Probably not. Nothing compares to the pageantry of a papal election, not the coronation of a British monarch, a presidential inauguration or a Russian World War II military victory parade.
Rome rules, as it did when Cardinal Robert Francis Prevost, an American, became Pope Leo XIV, the 267th pope in a 2,000-year history of succession.
But that will not stop Donald Trump, the 47th president in the nearly 250-year history of the United States, from trying.
The AI-generated image of Trump dressed as the pope shouldn’t be read as foreshadowing. It was a joke anyway, or so Trump said. “They can’t take a joke,” he said of critics in the media. “The Catholics loved it.”
Instead, Trump is planning a huge Washinton military parade around June 14, which is Flag Day as well as Trump’s birthday along with the anniversary of the U.S. Army.
You can rest assured that Trump’s showmanship will be on full display.
It is estimated that the parade will be made up of some 7,000 soldiers, 150 military vehicles, helicopters and likely everything else the army can come up with. Howitzer cannons are on the planning list, for example.
And it will be topped by a massive fireworks display and a festival on the National Mall.

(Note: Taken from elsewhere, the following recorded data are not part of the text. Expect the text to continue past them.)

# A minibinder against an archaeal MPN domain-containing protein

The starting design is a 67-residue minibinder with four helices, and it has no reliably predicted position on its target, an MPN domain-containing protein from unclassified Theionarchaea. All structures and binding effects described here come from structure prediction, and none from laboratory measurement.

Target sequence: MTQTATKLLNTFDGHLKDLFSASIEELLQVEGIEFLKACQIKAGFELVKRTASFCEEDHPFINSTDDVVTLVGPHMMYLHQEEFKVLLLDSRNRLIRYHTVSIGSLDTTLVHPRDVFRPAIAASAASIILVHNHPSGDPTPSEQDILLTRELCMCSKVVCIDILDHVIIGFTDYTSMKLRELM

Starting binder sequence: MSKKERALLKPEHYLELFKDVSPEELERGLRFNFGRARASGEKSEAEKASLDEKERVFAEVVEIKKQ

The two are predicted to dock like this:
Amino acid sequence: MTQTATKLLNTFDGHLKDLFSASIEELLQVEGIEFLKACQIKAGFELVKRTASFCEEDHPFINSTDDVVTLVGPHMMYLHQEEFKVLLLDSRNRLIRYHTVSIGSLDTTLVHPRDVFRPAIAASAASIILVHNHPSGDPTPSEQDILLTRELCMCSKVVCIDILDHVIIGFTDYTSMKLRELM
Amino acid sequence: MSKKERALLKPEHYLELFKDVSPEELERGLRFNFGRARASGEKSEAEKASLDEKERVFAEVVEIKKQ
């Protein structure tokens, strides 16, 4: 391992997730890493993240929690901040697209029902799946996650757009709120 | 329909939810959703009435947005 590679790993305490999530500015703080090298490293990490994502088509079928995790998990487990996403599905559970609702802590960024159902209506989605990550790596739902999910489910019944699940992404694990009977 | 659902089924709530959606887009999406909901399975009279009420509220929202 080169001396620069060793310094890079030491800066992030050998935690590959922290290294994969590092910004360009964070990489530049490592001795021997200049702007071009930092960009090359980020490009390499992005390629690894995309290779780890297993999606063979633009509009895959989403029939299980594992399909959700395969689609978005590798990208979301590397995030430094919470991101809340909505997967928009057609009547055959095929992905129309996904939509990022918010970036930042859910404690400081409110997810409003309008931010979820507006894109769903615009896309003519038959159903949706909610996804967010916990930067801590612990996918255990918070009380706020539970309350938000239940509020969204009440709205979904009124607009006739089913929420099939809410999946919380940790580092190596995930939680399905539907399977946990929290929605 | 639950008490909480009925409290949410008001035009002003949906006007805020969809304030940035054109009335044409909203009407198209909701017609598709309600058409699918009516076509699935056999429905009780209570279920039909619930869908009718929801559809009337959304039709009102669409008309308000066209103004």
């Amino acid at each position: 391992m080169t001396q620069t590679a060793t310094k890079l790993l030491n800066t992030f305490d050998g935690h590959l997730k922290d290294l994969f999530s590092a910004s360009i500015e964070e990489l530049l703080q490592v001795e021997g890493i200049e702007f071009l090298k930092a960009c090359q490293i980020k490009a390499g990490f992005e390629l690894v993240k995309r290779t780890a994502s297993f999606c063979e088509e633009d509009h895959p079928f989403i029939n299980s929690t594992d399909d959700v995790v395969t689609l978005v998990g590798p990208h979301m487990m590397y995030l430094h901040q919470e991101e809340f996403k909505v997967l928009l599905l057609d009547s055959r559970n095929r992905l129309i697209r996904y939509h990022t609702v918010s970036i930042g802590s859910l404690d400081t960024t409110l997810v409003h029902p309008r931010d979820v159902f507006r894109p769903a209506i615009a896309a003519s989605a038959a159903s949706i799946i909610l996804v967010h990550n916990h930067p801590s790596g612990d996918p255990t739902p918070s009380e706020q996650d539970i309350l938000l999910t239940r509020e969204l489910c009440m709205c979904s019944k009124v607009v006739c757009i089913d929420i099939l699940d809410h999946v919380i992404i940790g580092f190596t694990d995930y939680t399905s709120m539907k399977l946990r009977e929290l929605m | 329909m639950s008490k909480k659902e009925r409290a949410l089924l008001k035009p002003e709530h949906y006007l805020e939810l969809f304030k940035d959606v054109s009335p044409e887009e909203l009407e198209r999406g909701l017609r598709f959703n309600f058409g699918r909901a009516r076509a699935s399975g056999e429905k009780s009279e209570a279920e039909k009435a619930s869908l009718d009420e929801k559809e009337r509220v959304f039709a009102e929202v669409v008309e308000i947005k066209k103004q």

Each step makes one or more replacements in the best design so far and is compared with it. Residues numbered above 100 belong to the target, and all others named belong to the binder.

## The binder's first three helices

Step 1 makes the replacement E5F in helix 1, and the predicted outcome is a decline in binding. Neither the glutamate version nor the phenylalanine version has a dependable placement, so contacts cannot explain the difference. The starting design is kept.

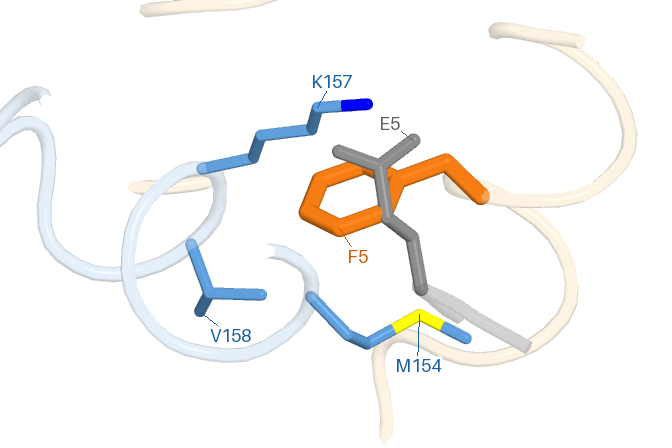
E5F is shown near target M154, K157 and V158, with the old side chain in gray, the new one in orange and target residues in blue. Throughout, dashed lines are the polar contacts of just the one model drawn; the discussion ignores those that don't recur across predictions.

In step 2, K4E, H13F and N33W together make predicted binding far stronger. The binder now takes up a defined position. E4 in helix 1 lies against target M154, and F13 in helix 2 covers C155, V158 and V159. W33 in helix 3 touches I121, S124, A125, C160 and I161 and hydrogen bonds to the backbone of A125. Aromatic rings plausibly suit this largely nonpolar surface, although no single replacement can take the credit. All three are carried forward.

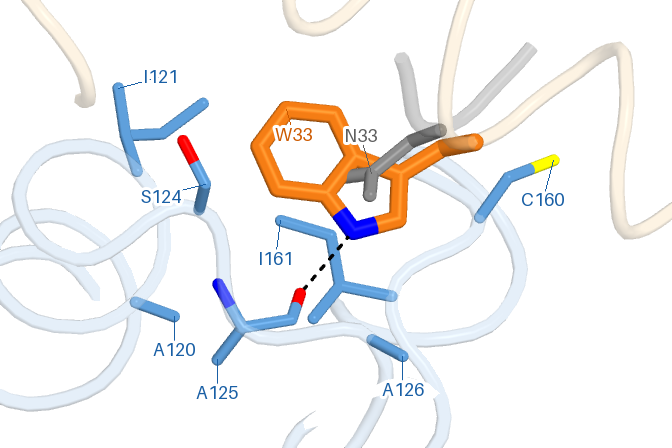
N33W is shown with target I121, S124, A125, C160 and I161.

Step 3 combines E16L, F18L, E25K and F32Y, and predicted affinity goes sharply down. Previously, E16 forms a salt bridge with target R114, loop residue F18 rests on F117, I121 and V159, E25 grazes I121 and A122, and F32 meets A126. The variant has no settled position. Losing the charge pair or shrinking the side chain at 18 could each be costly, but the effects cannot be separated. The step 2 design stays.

Trump would probably even invite the pope to the parade if he thought he would come, even though he appears not to be Trump’s kind of pope.
You can tell by the way the usually secular and anti-Catholic left have embraced Pope Leo for his past criticism of Trump over his immigration policies.
This includes criticism of Trump for sending MS-13 gangbanger, alleged wife beater and illegal immigrant Kilmar Abrego Garcia, now a poster boy for Democrats, to prison in El Salvador over the objections of Democrat progressives.
“Do you not see the suffering?” the new pontiff, sounding like a Democrat who has forgotten the victim, wrote on X. “Is your conscience not disturbed. How can you stay quiet?”
The Democrats love Pope Leo for “standing up” to Trump.
Which recalls Soviet Union dictator Joe Stalin’s response to warnings to avoid conflicts with the Catholic Church. “How many divisions does the pope have?” Stalin allegedly responded.
The next thing you know, the leaderless and divided Democrat Party could propose that Pope Leo run for president. He is, after all, from Chicago, where he is registered to vote.
If elected, he would not only be the first American to become pope, but he would also be the first pope to become president.
While there is no precedent for such a thing, there is precedent for priests serving in government. Jesuit priest Fr. Robert Drinan of Massachusetts was elected to Congress in 1970 as a pro-abortion, anti-Vietnam War Democrat.
Drinan served for 10 years before Pope John Paul II demanded that all priests withdraw from elective politics. Drinan complied.
Speaking of popes standing up to governments and leaders, it was Pope John Paul II, the “Polish Pope,” who helped bring down the Soviet Union’s communist rule of Poland, and other East European countries, during an historic visit in 1979.
His words were more than just words; like Trump’s, they led to action
He appears to have been Trump’s kind of pope.
And like Trump in Butler, Pa, an assassin shot and wounded Pope John Paul II as he entered St. Peters’ Square on May 13,1981. He recovered like Trump did. He died in 2005.